━━ DATA FOR THIS TASK ━━

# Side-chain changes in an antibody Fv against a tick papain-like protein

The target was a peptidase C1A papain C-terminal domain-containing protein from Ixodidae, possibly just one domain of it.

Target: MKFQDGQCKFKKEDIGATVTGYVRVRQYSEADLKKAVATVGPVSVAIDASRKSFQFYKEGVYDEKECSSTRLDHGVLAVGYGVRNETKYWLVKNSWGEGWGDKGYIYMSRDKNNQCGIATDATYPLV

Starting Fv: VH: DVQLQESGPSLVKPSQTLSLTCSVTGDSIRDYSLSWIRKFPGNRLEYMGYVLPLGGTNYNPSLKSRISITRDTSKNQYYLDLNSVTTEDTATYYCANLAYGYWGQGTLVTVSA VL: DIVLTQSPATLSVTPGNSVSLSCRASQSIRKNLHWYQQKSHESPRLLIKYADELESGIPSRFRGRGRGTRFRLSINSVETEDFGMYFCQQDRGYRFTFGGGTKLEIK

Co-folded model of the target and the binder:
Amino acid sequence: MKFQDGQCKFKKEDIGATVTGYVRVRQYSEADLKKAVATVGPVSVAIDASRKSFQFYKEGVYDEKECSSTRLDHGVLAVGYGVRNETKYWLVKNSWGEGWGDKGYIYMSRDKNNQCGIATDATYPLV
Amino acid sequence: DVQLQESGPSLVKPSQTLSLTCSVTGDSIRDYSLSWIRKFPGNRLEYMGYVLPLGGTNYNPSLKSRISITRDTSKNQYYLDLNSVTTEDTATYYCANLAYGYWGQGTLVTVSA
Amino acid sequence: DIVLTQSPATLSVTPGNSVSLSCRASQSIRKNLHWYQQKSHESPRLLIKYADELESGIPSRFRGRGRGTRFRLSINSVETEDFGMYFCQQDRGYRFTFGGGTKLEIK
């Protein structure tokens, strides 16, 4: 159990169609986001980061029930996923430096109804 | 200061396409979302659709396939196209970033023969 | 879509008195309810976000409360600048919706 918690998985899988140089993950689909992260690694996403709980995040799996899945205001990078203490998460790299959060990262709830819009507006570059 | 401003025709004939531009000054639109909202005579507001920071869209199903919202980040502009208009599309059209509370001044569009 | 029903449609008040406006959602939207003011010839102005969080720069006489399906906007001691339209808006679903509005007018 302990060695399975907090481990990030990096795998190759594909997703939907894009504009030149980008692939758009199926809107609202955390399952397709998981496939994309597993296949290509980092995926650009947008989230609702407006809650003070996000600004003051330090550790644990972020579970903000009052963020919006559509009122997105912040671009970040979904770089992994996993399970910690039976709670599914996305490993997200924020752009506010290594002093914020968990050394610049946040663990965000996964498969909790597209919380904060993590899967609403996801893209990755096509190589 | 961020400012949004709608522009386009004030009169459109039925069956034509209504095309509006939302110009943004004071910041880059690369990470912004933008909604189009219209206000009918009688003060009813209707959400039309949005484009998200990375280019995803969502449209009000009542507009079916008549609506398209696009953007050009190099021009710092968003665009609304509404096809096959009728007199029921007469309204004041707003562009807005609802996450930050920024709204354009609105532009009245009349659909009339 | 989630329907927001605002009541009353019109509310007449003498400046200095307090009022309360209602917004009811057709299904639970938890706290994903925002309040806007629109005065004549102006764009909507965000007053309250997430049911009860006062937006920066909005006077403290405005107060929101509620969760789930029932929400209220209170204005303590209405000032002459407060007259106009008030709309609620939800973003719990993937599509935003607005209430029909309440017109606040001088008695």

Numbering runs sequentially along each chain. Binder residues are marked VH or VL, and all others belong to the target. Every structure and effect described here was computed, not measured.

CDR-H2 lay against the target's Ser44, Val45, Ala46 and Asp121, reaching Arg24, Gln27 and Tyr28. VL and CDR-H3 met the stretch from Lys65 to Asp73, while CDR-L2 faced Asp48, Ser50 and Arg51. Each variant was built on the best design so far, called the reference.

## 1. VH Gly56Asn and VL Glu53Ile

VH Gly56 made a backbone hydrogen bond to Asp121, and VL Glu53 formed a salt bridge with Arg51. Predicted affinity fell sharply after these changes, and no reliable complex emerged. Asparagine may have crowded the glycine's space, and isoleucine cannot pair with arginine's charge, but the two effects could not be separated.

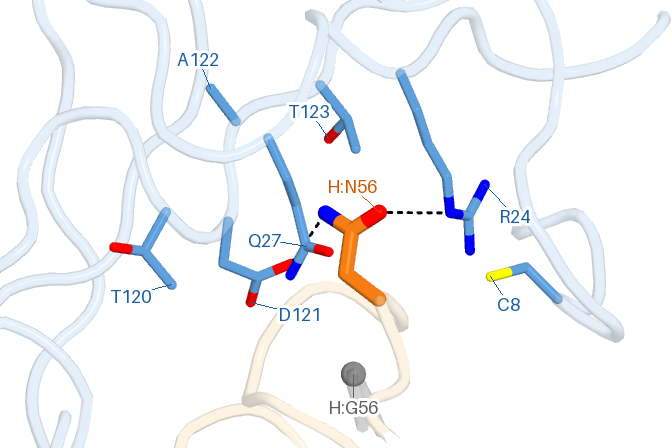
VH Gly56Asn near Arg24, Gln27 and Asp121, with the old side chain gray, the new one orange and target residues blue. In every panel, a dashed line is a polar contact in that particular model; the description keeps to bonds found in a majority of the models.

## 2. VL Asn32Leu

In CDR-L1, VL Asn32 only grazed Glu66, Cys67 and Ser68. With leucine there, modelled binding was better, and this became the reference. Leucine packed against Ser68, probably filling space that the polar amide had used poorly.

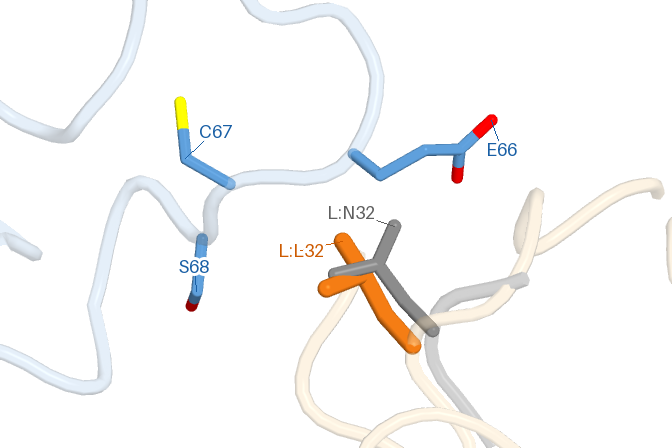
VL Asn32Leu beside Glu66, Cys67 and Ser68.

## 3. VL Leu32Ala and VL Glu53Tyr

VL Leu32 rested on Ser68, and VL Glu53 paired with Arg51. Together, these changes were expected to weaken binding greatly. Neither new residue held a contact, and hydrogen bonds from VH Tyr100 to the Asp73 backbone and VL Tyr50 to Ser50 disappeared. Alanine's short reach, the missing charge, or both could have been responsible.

━━━
━━ DATA FOR THIS TASK ━━

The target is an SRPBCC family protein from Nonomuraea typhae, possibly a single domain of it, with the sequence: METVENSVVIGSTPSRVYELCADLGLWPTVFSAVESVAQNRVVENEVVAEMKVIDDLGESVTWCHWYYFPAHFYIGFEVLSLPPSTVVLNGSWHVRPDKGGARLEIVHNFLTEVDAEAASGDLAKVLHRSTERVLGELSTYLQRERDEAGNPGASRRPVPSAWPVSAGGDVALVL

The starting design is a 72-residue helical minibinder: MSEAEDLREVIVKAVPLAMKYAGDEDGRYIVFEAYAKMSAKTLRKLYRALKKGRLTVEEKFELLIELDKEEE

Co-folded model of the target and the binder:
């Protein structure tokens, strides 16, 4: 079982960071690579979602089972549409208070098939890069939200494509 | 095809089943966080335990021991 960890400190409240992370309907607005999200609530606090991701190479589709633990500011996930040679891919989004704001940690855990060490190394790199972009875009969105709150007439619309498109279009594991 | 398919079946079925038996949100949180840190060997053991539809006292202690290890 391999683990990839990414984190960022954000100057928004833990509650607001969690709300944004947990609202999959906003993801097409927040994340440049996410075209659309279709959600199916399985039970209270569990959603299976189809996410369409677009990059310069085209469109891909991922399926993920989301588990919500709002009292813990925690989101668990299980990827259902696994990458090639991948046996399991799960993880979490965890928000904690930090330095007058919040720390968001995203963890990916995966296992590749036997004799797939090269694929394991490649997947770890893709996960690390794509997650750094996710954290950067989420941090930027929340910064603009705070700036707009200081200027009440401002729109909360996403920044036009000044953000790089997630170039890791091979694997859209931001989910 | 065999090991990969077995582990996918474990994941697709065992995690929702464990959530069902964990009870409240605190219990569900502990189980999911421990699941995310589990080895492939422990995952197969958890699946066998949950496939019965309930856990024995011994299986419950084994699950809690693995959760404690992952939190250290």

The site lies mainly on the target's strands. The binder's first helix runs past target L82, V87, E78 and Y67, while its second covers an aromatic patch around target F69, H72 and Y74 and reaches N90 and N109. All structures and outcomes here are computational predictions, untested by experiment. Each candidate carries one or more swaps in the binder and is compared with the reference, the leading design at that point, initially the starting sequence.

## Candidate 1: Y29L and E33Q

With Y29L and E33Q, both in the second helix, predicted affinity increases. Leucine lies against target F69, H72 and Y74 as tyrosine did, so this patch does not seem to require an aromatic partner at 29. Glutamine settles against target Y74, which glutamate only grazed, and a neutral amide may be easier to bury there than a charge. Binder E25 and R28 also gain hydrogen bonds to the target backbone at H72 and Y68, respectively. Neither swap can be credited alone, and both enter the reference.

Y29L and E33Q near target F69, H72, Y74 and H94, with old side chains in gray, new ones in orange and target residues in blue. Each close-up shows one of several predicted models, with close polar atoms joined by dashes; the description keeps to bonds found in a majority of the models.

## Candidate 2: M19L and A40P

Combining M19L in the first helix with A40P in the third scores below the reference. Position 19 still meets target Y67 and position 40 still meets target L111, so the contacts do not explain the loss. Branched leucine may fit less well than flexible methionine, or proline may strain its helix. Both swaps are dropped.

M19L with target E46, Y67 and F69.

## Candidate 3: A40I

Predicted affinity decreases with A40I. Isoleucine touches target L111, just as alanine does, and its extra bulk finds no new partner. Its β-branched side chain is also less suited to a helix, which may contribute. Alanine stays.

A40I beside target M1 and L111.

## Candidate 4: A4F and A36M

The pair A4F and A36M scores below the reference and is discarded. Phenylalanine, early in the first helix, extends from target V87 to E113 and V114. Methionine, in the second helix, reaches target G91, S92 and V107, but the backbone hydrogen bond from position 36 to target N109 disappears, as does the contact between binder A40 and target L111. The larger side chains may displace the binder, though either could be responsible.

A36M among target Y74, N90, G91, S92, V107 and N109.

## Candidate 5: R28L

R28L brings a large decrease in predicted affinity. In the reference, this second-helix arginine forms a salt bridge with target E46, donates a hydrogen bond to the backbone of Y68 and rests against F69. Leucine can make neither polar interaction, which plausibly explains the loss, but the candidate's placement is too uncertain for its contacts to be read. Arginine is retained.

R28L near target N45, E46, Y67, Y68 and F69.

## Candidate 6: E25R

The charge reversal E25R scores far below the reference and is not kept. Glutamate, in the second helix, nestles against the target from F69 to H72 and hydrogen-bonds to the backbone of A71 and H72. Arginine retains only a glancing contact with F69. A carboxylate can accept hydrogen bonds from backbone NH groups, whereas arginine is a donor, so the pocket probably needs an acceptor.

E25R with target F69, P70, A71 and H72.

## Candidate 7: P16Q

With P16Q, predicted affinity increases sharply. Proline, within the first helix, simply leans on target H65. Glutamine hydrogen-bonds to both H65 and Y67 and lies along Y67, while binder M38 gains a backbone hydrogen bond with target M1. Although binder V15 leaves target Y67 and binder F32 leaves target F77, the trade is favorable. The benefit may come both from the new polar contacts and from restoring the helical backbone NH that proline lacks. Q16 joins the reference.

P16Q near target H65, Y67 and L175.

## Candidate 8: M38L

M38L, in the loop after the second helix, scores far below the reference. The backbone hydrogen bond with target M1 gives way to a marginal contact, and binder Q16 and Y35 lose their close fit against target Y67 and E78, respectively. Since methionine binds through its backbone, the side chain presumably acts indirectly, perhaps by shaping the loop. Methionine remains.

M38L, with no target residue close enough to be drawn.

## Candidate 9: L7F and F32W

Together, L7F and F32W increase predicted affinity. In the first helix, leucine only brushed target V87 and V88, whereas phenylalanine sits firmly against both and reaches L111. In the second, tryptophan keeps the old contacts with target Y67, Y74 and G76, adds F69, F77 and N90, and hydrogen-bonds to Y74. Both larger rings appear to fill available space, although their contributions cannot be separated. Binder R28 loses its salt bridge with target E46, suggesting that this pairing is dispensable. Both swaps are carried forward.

━━━

• [PROBLEM TO SOLVE] Copy the lines above exactly. Start with the line containing "## Candidate 7: P16Q", end with the line containing "Together, L7F and", and include both.

• [WRITTEN RESPONSE]
## Candidate 7: P16Q

With P16Q, predicted affinity increases sharply. Proline, within the first helix, simply leans on target H65. Glutamine hydrogen-bonds to both H65 and Y67 and lies along Y67, while binder M38 gains a backbone hydrogen bond with target M1. Although binder V15 leaves target Y67 and binder F32 leaves target F77, the trade is favorable. The benefit may come both from the new polar contacts and from restoring the helical backbone NH that proline lacks. Q16 joins the reference.

P16Q near target H65, Y67 and L175.

## Candidate 8: M38L

M38L, in the loop after the second helix, scores far below the reference. The backbone hydrogen bond with target M1 gives way to a marginal contact, and binder Q16 and Y35 lose their close fit against target Y67 and E78, respectively. Since methionine binds through its backbone, the side chain presumably acts indirectly, perhaps by shaping the loop. Methionine remains.

M38L, with no target residue close enough to be drawn.

## Candidate 9: L7F and F32W

Together, L7F and F32W increase predicted affinity. In the first helix, leucine only brushed target V87 and V88, whereas phenylalanine sits firmly against both and reaches L111. In the second, tryptophan keeps the old contacts with target Y67, Y74 and G76, adds F69, F77 and N90, and hydrogen-bonds to Y74. Both larger rings appear to fill available space, although their contributions cannot be separated. Binder R28 loses its salt bridge with target E46, suggesting that this pairing is dispensable. Both swaps are carried forward.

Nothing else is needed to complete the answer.